_EXERCISE DIRECTIONS:_ Write out the data below exactly, beginning with the first line and ending once the line that has "Folding the sequences" is written.

_DATA SHOWN:_
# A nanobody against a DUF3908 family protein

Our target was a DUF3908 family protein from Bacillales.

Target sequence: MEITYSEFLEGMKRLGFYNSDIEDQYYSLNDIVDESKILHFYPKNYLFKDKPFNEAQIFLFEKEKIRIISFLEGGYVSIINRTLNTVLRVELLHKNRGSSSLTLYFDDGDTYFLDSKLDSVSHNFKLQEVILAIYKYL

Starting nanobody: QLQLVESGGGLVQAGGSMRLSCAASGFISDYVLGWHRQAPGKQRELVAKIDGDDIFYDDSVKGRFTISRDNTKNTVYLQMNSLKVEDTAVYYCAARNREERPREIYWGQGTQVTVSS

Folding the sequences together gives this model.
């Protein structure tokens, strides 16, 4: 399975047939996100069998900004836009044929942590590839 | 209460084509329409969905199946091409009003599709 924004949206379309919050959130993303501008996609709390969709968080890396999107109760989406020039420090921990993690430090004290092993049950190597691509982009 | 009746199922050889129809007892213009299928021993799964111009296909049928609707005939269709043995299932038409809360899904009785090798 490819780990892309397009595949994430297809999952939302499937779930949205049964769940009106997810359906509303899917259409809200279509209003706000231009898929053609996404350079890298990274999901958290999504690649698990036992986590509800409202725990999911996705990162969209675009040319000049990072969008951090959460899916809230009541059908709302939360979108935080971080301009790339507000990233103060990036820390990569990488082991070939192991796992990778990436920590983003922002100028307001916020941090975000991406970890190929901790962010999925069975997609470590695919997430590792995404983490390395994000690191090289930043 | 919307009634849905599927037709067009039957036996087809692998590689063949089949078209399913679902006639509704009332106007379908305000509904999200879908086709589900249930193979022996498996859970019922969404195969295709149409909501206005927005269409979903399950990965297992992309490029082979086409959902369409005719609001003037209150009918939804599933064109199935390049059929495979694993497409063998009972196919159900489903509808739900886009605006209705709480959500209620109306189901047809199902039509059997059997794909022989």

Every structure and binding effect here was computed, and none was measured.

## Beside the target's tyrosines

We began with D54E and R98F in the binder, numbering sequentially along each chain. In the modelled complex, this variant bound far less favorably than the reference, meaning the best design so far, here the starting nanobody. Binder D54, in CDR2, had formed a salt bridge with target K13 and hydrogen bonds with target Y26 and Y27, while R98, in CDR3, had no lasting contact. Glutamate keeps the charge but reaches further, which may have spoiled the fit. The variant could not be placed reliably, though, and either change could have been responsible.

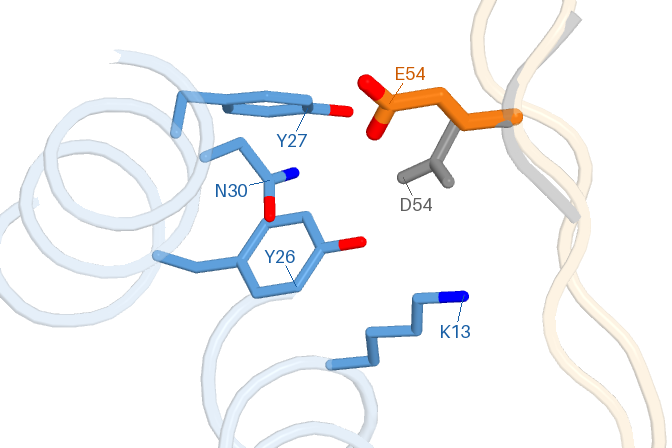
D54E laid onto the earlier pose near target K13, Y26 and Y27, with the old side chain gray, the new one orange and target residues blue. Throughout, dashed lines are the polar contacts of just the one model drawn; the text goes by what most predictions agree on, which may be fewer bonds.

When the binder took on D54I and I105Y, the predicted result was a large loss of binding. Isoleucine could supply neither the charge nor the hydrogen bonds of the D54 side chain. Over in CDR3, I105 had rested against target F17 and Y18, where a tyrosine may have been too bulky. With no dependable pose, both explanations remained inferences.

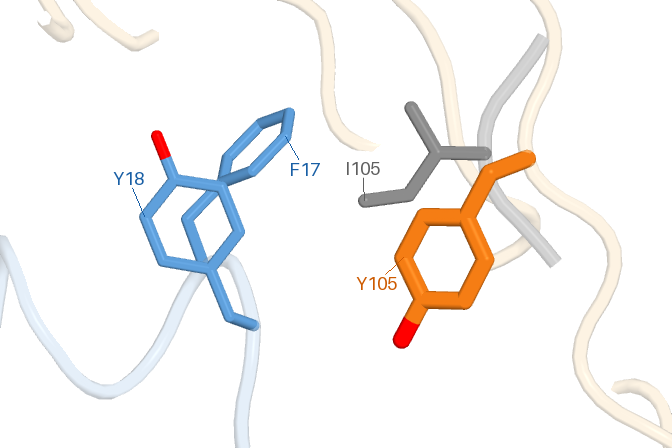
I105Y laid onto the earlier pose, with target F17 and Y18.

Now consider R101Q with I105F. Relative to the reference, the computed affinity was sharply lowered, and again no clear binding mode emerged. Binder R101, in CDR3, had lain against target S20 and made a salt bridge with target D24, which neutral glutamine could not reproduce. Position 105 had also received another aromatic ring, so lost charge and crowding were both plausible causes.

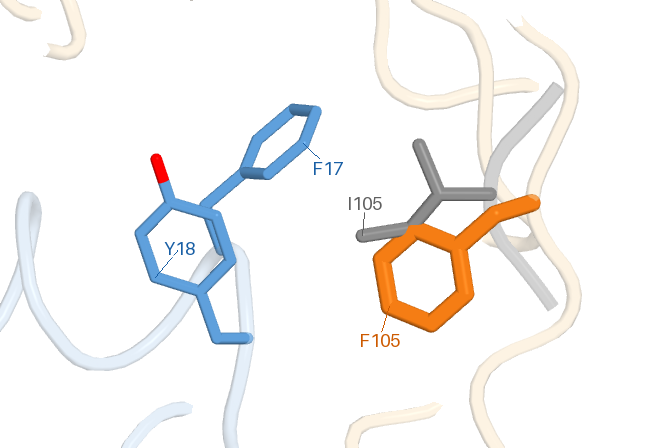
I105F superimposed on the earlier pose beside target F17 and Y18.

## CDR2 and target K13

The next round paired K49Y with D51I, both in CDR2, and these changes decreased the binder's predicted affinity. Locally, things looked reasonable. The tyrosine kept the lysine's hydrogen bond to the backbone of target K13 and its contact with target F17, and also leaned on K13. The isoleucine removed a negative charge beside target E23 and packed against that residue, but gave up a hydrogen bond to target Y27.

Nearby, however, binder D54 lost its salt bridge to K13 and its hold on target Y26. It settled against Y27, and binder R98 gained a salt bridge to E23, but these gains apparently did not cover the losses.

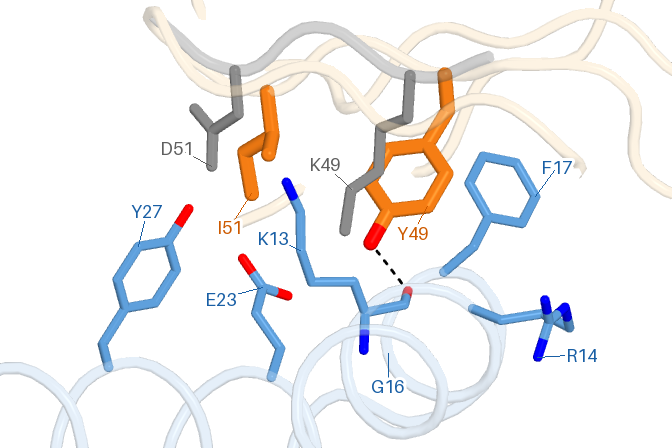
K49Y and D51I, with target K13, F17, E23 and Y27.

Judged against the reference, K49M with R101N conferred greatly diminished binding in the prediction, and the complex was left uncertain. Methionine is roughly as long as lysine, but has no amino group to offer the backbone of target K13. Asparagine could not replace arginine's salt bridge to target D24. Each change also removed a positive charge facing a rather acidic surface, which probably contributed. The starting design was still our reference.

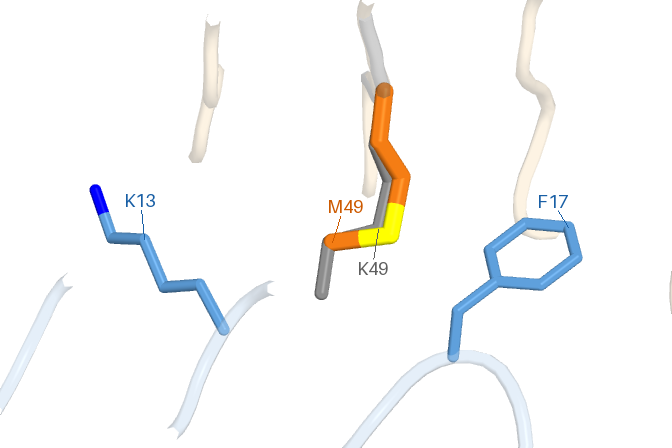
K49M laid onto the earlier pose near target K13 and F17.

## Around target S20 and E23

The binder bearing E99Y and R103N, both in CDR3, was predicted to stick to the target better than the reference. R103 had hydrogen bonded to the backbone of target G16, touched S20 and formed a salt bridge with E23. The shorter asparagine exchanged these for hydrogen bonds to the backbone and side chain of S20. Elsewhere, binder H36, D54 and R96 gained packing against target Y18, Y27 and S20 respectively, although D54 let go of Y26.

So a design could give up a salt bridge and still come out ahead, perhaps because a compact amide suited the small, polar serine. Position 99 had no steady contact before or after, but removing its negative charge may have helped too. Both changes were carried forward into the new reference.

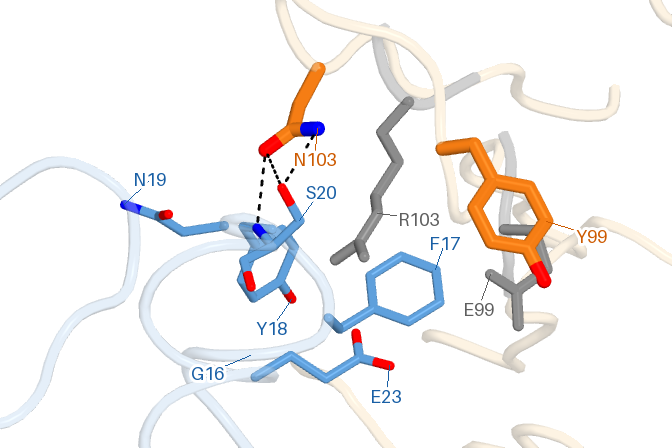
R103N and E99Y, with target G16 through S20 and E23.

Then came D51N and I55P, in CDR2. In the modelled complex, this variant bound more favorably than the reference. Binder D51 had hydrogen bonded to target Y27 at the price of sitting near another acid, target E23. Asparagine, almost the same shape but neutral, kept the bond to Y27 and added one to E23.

_ANSWER AREA:_
# A nanobody against a DUF3908 family protein

Our target was a DUF3908 family protein from Bacillales.

Target sequence: MEITYSEFLEGMKRLGFYNSDIEDQYYSLNDIVDESKILHFYPKNYLFKDKPFNEAQIFLFEKEKIRIISFLEGGYVSIINRTLNTVLRVELLHKNRGSSSLTLYFDDGDTYFLDSKLDSVSHNFKLQEVILAIYKYL

Starting nanobody: QLQLVESGGGLVQAGGSMRLSCAASGFISDYVLGWHRQAPGKQRELVAKIDGDDIFYDDSVKGRFTISRDNTKNTVYLQMNSLKVEDTAVYYCAARNREERPREIYWGQGTQVTVSS

Folding the sequences together gives this model.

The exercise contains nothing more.